Chemoselective reactivity of bifunctional cyclooctynes on Si(001)
M. Reutzel, N. Münster, M. A. Lipponer, C. Länger, U. Höfer, U. Koert, M. Dürr
Journal of Physical Chemistry C 120 (2016) 26284
Controlled functionalization of semiconductor surfaces with organic molecules offers new perspectives in semiconductor technology (“More than Moore”). Chemoselective attachment of multifunctional organic molecules is the first fundamental process-step for such a controlled organic functionalization of semiconductor surfaces. However, the high reactivity of pristine silicon surfaces, especially of the technologically most relevant Si(001) surface, has so far prohibited such a controlled organic functionalization of silicon: multifunctional molecules do not show chemical selectivity on Si surfaces, but are found with different functional groups attached.
In a joint effort, chemists and physicists of SFB 1083 developed for the first time a general strategy for solving this problem: Using substituted cyclooctynes, they were able to obtain well-defined inorganic-organic interfaces on Si(001), with the bifunctional molecules being attached to the silicon surface solely via cyclooctyne’s strained triple bond.

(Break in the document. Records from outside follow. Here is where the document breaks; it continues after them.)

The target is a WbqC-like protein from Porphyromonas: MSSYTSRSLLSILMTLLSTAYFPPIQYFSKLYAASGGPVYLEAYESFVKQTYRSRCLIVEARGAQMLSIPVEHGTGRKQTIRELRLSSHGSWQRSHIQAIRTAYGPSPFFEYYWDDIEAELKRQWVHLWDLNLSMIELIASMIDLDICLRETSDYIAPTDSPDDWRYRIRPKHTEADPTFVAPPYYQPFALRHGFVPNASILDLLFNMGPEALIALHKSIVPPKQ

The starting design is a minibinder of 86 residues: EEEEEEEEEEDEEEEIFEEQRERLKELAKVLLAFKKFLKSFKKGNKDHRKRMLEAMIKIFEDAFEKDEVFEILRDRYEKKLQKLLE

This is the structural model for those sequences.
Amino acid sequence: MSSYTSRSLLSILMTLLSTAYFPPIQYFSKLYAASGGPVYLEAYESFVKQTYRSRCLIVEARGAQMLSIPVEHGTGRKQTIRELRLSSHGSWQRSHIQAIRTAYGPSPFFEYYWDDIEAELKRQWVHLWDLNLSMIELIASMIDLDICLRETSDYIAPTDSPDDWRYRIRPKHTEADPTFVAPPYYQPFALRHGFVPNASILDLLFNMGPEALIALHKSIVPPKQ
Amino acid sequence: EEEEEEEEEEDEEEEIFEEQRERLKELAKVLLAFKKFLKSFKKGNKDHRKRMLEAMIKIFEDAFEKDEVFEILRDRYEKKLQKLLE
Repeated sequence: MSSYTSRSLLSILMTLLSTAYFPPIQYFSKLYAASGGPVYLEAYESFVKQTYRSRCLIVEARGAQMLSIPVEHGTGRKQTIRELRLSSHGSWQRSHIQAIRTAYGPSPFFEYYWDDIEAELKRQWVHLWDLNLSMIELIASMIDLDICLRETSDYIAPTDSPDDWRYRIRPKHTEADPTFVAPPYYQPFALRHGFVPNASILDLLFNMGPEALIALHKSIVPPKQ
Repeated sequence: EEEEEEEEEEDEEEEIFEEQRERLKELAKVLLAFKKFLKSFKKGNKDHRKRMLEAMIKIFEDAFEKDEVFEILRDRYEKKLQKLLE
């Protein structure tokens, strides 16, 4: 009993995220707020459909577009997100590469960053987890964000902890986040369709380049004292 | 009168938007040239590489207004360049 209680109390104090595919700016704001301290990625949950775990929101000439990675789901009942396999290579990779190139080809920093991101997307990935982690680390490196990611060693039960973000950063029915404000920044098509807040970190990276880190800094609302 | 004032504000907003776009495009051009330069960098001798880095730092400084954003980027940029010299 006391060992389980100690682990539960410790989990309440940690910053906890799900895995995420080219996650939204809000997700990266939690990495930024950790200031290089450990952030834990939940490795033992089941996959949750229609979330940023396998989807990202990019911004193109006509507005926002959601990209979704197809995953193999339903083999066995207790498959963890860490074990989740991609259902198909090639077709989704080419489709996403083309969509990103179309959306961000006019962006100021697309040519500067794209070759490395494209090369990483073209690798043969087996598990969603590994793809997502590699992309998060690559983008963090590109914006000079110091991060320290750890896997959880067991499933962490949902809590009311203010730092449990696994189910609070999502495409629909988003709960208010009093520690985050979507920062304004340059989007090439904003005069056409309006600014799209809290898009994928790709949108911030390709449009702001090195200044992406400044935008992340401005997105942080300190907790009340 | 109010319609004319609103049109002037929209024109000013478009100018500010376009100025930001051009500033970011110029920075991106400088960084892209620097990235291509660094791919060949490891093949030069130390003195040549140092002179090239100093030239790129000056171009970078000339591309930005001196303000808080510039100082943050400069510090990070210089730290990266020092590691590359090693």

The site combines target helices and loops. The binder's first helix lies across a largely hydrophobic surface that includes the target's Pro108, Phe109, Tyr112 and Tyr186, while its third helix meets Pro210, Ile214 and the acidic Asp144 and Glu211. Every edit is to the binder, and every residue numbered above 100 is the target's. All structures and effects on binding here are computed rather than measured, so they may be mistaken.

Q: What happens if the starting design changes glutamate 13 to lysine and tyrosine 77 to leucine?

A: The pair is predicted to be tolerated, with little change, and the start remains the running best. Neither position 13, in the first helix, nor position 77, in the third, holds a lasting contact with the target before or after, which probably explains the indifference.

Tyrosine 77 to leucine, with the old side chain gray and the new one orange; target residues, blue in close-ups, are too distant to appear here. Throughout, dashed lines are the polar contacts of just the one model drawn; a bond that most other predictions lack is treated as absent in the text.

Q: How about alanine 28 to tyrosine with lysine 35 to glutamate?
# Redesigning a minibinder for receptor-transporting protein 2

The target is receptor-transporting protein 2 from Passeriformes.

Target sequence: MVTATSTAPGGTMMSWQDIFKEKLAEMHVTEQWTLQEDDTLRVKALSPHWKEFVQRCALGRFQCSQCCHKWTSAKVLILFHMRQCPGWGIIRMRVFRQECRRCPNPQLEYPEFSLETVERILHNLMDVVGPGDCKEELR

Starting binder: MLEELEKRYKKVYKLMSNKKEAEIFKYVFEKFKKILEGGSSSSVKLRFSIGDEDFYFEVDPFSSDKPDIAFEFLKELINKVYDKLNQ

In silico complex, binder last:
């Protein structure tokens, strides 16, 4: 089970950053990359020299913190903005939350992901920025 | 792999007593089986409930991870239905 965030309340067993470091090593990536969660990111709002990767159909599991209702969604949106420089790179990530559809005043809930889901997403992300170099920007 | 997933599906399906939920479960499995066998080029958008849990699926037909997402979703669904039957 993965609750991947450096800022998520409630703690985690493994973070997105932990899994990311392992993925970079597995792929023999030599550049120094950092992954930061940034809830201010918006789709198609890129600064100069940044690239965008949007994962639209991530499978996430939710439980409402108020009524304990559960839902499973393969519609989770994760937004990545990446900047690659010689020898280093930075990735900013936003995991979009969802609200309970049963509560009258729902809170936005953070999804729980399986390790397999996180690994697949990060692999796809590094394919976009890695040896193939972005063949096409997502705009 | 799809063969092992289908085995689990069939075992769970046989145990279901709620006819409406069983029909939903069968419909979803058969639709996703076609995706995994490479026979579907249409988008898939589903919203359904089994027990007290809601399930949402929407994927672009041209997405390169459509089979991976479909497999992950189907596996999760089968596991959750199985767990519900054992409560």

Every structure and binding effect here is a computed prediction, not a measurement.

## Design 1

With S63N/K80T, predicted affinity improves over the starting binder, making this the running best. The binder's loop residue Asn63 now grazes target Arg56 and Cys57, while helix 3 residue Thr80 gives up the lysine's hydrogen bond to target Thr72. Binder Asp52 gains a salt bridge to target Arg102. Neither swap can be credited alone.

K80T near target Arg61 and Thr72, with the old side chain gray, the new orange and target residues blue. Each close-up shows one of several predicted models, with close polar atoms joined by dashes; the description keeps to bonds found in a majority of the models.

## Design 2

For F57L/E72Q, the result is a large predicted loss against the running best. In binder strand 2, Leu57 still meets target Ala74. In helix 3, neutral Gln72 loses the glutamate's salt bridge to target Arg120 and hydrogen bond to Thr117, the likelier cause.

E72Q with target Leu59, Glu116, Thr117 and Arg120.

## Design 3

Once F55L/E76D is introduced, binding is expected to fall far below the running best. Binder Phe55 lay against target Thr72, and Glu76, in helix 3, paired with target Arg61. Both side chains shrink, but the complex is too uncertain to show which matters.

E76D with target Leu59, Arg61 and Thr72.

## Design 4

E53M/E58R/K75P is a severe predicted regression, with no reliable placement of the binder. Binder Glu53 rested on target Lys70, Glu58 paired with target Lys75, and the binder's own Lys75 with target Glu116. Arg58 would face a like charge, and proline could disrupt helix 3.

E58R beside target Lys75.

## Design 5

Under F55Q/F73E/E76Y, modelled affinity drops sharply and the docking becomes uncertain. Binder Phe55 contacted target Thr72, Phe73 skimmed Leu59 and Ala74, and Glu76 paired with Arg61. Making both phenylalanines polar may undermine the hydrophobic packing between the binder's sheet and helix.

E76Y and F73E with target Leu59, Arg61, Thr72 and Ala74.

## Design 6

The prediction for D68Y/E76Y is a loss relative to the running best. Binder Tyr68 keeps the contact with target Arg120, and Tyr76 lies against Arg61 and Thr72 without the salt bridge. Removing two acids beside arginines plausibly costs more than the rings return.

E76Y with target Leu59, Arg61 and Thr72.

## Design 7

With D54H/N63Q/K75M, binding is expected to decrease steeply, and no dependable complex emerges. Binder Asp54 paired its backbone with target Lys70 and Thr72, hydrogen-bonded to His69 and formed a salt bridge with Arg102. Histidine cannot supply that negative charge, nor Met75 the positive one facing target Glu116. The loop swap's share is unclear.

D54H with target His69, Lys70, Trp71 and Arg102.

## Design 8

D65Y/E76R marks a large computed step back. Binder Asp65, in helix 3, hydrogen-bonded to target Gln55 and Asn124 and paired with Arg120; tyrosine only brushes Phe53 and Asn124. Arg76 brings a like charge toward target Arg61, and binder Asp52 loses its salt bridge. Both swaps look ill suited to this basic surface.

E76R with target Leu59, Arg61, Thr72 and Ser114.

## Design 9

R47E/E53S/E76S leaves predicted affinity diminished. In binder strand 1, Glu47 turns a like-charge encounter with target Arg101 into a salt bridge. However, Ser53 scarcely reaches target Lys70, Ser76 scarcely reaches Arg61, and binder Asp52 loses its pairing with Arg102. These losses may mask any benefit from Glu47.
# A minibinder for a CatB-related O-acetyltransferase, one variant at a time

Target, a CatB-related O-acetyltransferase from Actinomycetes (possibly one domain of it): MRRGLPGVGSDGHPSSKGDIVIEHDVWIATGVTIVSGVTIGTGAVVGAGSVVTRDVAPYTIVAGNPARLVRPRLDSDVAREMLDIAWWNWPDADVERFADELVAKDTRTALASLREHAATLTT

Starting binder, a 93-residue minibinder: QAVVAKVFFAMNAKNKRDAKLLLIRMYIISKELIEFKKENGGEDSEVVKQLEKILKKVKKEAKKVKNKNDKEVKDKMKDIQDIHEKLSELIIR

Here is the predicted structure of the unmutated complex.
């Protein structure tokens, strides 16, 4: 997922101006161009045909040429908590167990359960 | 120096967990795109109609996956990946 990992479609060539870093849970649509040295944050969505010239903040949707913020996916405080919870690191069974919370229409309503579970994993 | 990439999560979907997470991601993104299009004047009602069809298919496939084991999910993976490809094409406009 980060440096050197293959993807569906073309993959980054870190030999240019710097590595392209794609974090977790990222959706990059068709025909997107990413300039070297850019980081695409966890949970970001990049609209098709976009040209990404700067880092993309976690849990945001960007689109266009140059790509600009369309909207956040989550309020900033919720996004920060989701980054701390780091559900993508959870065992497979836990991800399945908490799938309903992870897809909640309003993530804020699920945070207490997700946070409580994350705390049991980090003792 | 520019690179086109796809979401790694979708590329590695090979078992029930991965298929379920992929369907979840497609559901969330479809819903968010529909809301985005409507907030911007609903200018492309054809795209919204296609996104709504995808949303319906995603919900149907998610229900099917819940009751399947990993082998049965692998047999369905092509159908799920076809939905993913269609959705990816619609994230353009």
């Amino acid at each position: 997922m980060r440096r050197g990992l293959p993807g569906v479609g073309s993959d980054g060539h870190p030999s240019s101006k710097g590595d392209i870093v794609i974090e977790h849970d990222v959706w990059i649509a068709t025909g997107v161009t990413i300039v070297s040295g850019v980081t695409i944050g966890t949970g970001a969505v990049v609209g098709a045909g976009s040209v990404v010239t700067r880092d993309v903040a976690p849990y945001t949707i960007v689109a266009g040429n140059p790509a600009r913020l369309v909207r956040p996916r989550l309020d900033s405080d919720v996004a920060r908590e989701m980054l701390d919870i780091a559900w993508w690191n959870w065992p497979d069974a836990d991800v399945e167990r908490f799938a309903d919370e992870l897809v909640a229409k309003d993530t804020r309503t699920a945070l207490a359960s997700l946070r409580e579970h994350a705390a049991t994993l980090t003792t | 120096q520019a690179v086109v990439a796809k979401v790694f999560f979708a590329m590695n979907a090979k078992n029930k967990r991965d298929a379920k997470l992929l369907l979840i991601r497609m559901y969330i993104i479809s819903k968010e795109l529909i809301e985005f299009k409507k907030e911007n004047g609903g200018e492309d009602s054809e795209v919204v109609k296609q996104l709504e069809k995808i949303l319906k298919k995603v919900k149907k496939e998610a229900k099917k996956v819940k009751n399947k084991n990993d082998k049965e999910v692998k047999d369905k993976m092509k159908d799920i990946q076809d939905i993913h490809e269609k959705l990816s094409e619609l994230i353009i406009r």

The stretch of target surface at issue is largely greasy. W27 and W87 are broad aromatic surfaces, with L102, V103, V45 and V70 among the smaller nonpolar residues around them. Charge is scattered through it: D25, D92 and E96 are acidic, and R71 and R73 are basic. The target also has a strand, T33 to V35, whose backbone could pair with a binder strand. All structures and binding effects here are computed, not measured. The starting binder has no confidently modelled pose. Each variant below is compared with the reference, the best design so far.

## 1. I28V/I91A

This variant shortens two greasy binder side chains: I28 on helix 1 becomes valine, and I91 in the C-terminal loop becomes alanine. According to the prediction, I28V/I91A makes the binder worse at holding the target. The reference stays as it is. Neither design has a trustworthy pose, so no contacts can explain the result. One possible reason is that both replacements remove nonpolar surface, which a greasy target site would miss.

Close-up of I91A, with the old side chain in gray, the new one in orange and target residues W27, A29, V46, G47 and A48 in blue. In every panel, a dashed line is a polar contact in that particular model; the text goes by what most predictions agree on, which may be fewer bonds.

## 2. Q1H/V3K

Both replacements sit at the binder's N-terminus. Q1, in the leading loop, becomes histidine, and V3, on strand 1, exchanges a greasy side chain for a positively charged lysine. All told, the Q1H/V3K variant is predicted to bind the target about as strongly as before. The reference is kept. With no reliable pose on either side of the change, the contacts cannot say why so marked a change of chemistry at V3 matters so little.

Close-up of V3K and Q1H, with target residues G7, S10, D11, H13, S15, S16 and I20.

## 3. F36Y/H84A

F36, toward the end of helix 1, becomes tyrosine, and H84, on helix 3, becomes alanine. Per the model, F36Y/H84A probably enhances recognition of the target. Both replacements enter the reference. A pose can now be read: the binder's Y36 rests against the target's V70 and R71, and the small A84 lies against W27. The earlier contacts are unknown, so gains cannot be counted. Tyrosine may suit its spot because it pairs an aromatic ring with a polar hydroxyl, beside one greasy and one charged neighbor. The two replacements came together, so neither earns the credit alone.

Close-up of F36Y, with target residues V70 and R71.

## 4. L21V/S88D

The second functionality of the substituted cyclooctyne is thus available for further building up of complex molecular architectures, e.g., using organic click chemistry.
The strategy for the observed chemoselectivity is based on the distinctly different adsorption dynamics of the separate functionalities: The strained triple bond of cyclooctyne adsorbs on silicon via a “direct” reaction channel. In contrast, almost all other organic functional groups adsorb on silicon via an “indirect” reaction channel, which makes them effectively unreactive in competition with the direct pathway of cyclooctyne’s strained triple bond. As a consequence, the concept is largely independent on the nature of the second functional group, which can be chosen according to the further reaction schemes employed. The cyclooctyne layer thus forms a versatile interface between the silicon substrate and the world of organic chemistry; it can be the basis for a multitude of applications, e.g., the integration of optically active organic layers on silicon devices. The obtained structures are also of high interest for further studies of the electronic properties at organic/semiconductor interfaces within SFB 1083.